Governor again downplays link between aid cuts and property tax increases
Last Friday, Governor Tim Pawlenty used his weekly WCCO-AM radio show to once again criticize Minnesota city officials for pointing to cuts in local government aids and credits as a reason for recent increases in city property taxes. The Governor specifically targeted the City of Bemidji referring to it as “a government town, in a lot of ways.”

City officials and others claiming a correlation between aid cuts and property tax increases are doing much more than simply spouting rhetoric—they have facts and statistics on their side. As noted here earlier, the Minnesota Office of the State Auditor (OSA) recently released a report on city finances that confirms state cuts to city aids in recent years have created a greater reliance on city property taxes as a source of revenue to pay for vital city services. According to Auditor Rebecca Otto, that trend will continue “If the Legislature and Governor further cut local government aids.”

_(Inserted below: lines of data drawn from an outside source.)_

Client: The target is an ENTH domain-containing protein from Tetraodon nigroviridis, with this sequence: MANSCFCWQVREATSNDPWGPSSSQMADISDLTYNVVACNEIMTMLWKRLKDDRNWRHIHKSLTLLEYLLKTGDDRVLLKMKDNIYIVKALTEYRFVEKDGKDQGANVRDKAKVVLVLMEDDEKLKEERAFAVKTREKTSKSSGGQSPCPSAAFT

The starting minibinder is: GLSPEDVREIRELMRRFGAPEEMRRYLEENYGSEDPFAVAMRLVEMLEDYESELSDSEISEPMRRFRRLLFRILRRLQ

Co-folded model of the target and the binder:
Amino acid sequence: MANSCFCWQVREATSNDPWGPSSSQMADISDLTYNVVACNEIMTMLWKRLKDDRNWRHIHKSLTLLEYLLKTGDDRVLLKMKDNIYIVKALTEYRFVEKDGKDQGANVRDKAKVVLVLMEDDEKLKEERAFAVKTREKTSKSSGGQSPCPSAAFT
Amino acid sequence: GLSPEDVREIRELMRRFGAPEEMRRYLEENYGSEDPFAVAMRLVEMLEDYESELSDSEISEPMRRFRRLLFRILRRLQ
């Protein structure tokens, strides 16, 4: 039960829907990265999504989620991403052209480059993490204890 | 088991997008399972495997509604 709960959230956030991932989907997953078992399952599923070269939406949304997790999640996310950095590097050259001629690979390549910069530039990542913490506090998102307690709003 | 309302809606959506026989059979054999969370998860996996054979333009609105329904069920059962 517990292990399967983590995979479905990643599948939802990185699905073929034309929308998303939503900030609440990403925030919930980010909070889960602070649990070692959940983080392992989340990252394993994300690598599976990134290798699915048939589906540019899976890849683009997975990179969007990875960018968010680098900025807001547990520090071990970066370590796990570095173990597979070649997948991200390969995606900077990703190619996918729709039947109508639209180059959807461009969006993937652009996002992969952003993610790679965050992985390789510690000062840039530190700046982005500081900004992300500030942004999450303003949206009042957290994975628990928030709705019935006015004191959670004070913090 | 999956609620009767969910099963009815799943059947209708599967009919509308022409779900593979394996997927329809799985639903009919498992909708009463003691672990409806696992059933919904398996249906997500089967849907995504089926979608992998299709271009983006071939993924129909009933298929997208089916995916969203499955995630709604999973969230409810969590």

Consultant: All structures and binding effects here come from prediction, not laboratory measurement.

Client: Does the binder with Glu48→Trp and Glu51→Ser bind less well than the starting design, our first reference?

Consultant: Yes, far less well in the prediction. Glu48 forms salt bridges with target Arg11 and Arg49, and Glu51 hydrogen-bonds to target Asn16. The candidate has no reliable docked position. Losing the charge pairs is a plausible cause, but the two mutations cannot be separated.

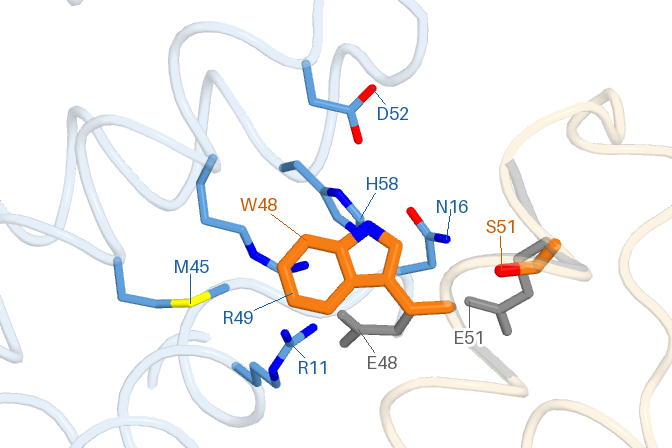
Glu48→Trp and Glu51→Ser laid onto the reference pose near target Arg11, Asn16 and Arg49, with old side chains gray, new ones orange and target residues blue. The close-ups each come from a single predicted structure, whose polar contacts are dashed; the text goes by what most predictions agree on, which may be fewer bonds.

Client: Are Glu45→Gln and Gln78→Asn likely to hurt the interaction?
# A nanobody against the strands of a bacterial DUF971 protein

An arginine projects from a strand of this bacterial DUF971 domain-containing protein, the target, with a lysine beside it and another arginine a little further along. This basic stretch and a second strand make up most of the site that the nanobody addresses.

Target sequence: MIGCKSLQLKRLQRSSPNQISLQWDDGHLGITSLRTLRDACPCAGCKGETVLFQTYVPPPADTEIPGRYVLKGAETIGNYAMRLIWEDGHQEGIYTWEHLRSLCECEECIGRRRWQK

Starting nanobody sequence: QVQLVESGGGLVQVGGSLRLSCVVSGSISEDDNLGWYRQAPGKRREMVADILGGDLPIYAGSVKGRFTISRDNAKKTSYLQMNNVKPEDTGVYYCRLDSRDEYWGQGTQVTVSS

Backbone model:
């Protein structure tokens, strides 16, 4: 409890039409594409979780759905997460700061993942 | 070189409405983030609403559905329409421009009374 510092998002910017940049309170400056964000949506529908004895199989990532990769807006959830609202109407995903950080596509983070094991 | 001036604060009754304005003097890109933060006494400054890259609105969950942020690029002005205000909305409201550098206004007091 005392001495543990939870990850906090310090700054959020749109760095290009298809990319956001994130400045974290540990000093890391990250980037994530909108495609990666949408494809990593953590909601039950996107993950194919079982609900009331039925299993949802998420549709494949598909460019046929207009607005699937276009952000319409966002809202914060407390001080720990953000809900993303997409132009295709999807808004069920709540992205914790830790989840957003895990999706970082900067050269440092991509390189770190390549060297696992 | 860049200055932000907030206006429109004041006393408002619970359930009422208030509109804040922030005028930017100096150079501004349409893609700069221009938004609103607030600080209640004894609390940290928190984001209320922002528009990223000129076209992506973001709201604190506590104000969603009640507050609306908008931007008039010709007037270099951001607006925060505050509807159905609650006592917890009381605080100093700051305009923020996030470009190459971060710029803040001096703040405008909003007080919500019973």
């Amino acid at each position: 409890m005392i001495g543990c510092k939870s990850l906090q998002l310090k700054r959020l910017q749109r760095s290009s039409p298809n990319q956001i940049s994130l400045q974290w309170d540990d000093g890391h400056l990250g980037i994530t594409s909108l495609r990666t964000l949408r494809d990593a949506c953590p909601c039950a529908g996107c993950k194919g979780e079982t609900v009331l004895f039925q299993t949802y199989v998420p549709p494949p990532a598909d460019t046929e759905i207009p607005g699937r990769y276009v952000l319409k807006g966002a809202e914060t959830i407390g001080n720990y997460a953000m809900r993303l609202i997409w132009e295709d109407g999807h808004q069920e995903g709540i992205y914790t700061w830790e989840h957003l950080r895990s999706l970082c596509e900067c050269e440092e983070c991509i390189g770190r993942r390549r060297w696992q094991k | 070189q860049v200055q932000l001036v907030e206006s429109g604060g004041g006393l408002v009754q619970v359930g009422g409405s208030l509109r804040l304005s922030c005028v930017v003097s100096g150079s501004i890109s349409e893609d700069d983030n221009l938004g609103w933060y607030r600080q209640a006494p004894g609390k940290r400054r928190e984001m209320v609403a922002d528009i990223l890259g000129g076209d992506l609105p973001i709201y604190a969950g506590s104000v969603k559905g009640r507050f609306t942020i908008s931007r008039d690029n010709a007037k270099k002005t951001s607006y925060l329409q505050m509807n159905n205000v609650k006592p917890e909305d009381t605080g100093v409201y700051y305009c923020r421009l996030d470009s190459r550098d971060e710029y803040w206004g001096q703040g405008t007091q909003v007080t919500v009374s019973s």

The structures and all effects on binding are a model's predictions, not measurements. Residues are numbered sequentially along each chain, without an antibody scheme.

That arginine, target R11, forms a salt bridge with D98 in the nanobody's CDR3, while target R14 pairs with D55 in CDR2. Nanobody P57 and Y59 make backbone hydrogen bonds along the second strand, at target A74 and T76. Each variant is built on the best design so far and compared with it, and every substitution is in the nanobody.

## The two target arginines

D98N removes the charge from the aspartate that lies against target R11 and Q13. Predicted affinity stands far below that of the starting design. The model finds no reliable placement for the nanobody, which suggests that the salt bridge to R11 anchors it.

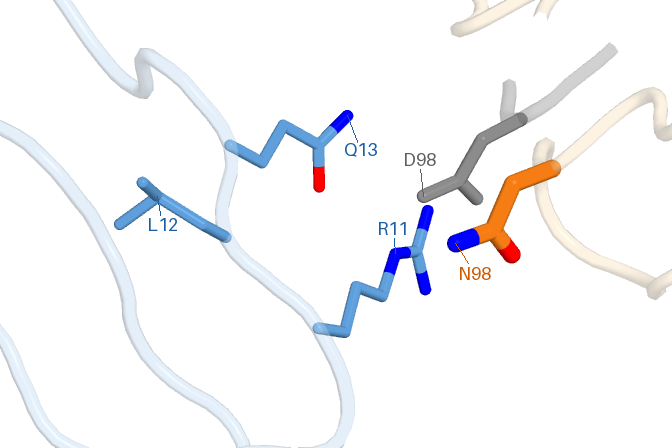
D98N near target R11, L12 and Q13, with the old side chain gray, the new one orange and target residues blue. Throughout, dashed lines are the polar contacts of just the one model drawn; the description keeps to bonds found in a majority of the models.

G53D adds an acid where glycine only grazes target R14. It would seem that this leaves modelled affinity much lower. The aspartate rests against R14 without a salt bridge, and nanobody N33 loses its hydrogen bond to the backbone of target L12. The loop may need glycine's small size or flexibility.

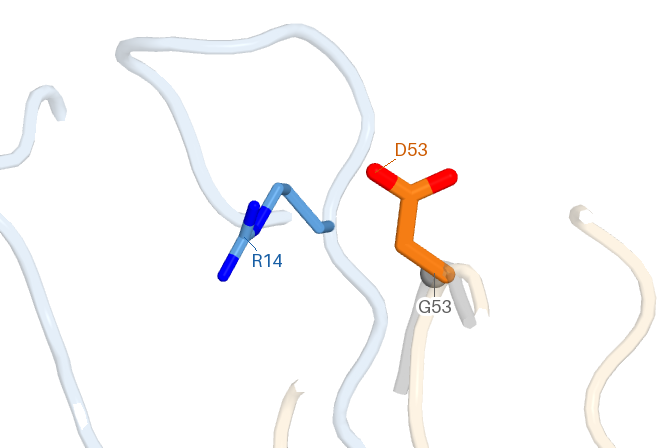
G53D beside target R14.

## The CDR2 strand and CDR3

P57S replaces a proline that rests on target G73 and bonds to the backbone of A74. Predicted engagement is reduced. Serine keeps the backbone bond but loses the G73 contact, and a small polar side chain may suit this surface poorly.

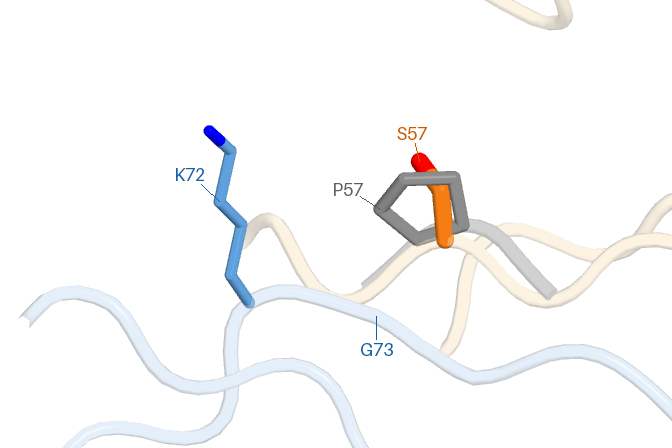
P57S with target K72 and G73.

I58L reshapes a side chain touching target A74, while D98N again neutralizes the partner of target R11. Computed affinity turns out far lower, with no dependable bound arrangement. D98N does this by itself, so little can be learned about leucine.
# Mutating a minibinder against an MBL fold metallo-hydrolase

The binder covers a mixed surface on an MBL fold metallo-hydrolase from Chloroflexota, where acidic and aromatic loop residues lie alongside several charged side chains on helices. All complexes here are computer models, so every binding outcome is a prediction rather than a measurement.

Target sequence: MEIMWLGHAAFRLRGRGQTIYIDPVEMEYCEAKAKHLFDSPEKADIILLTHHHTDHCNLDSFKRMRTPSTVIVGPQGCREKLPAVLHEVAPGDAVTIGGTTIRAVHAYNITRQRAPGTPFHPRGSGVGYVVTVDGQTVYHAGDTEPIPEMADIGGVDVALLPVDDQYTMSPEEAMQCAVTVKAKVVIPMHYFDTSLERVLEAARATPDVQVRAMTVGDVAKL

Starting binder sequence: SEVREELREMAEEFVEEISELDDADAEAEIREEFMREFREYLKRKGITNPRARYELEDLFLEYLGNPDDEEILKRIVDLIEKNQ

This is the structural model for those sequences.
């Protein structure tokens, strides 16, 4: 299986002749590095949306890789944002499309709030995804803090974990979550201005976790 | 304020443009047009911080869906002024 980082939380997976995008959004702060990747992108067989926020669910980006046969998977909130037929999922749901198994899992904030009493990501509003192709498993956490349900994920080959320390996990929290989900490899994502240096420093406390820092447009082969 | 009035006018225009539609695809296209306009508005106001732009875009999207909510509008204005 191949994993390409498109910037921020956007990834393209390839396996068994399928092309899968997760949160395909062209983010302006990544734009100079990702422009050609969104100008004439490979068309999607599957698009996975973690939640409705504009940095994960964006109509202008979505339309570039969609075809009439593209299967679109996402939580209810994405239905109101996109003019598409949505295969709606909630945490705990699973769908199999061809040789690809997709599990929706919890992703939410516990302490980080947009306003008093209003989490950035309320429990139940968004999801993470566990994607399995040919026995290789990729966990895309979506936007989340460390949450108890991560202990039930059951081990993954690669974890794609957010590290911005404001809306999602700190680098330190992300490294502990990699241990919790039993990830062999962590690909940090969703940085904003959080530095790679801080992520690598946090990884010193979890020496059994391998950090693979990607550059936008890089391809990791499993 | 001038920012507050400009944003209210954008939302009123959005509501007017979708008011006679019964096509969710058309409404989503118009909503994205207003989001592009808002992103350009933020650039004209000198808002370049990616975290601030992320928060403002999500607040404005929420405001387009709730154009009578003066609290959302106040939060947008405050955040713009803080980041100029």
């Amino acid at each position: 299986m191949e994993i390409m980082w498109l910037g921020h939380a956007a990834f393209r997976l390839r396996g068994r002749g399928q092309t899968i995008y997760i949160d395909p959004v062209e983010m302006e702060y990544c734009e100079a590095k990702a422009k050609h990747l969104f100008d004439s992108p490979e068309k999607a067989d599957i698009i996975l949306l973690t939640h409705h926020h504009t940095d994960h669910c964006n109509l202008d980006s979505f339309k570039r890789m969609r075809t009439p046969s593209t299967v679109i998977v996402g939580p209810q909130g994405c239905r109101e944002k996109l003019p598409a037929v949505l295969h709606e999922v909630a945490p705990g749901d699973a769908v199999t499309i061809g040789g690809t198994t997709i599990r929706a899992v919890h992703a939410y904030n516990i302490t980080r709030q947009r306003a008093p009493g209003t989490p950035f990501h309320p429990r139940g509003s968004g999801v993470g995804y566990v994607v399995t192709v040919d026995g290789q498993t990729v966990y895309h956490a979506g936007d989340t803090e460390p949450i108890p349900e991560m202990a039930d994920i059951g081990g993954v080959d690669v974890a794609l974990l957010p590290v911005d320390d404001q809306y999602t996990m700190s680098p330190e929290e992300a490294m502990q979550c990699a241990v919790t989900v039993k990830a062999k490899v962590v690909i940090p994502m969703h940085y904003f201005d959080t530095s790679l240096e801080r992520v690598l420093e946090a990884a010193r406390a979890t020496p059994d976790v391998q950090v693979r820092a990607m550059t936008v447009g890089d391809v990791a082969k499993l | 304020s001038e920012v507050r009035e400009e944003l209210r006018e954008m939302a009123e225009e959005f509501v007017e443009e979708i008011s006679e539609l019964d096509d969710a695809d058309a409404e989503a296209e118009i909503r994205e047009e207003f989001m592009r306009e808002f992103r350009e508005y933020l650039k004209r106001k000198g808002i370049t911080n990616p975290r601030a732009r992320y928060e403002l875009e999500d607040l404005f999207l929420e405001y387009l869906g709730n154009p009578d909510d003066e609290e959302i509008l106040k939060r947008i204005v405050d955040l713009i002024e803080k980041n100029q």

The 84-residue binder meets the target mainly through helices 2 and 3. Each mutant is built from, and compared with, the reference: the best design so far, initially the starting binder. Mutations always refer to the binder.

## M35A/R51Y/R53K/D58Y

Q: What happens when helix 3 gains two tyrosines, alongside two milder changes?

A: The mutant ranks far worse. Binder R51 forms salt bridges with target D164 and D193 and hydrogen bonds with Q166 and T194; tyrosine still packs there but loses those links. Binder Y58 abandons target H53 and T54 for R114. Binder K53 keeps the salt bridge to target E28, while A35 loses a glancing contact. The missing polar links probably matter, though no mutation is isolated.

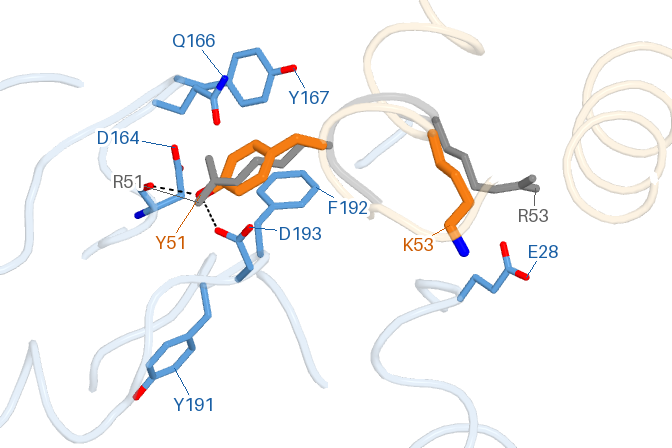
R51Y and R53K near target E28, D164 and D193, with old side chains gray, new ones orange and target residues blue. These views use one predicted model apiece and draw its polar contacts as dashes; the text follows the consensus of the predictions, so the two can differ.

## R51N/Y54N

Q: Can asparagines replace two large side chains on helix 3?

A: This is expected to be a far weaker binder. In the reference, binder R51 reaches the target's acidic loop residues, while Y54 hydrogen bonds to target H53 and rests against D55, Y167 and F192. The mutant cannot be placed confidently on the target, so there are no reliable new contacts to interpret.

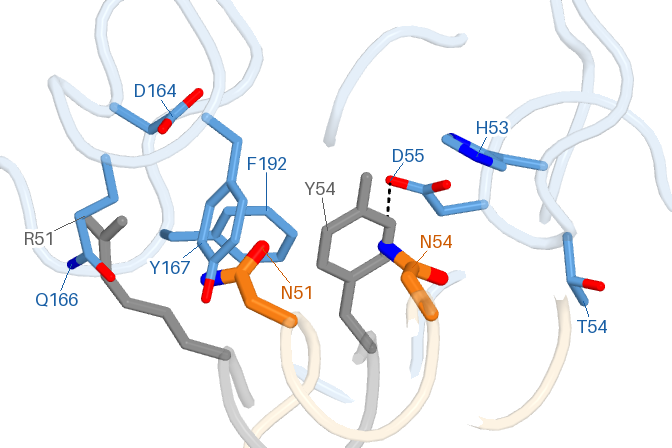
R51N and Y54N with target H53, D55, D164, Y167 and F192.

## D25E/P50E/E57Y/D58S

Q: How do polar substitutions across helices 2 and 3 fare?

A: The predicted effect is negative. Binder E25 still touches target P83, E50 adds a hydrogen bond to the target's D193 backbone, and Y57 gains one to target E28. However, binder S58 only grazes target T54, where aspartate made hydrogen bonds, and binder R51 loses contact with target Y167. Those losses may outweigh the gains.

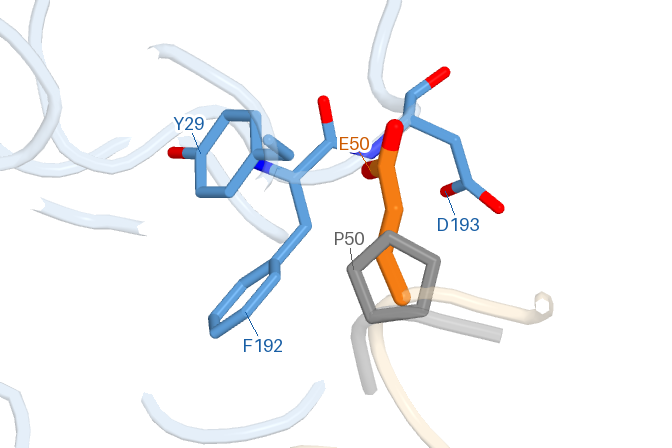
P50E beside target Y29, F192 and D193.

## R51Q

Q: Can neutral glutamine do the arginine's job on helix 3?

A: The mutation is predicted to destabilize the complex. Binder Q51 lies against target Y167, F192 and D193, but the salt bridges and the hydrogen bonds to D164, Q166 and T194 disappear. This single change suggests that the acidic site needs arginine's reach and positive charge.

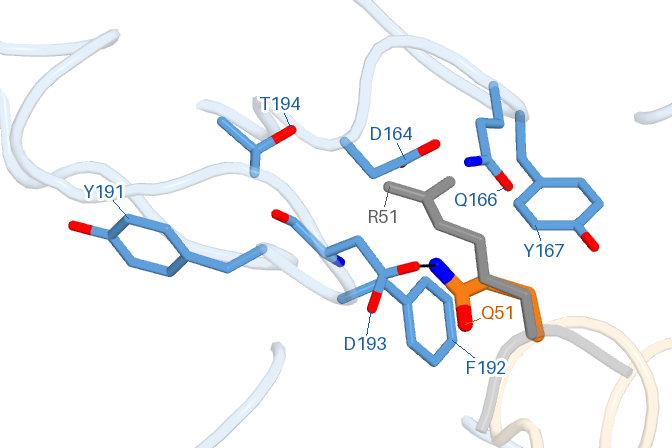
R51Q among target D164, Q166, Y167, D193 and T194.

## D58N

The OSA report was consistent with one released late last year by MN2020, a public policy think tank, that showed the same trend dating back to 2002. And, a State Department of Revenue chart adds validity to the correlation by showing that since local government aid was introduced as part of the “Minnesota Revenue” in 1971, property taxes as a share of major taxes collected in the state actually declined from 42.3 percent to just under 30 percent before an initial round of LGA cuts in 2002.

Indeed, there are a number of factors that can ultimately contribute to property tax increases. City officials are justified, though, in their claims that the state continues to use cuts in aids and credits to cities to balance its budget on the backs of local property tax payers.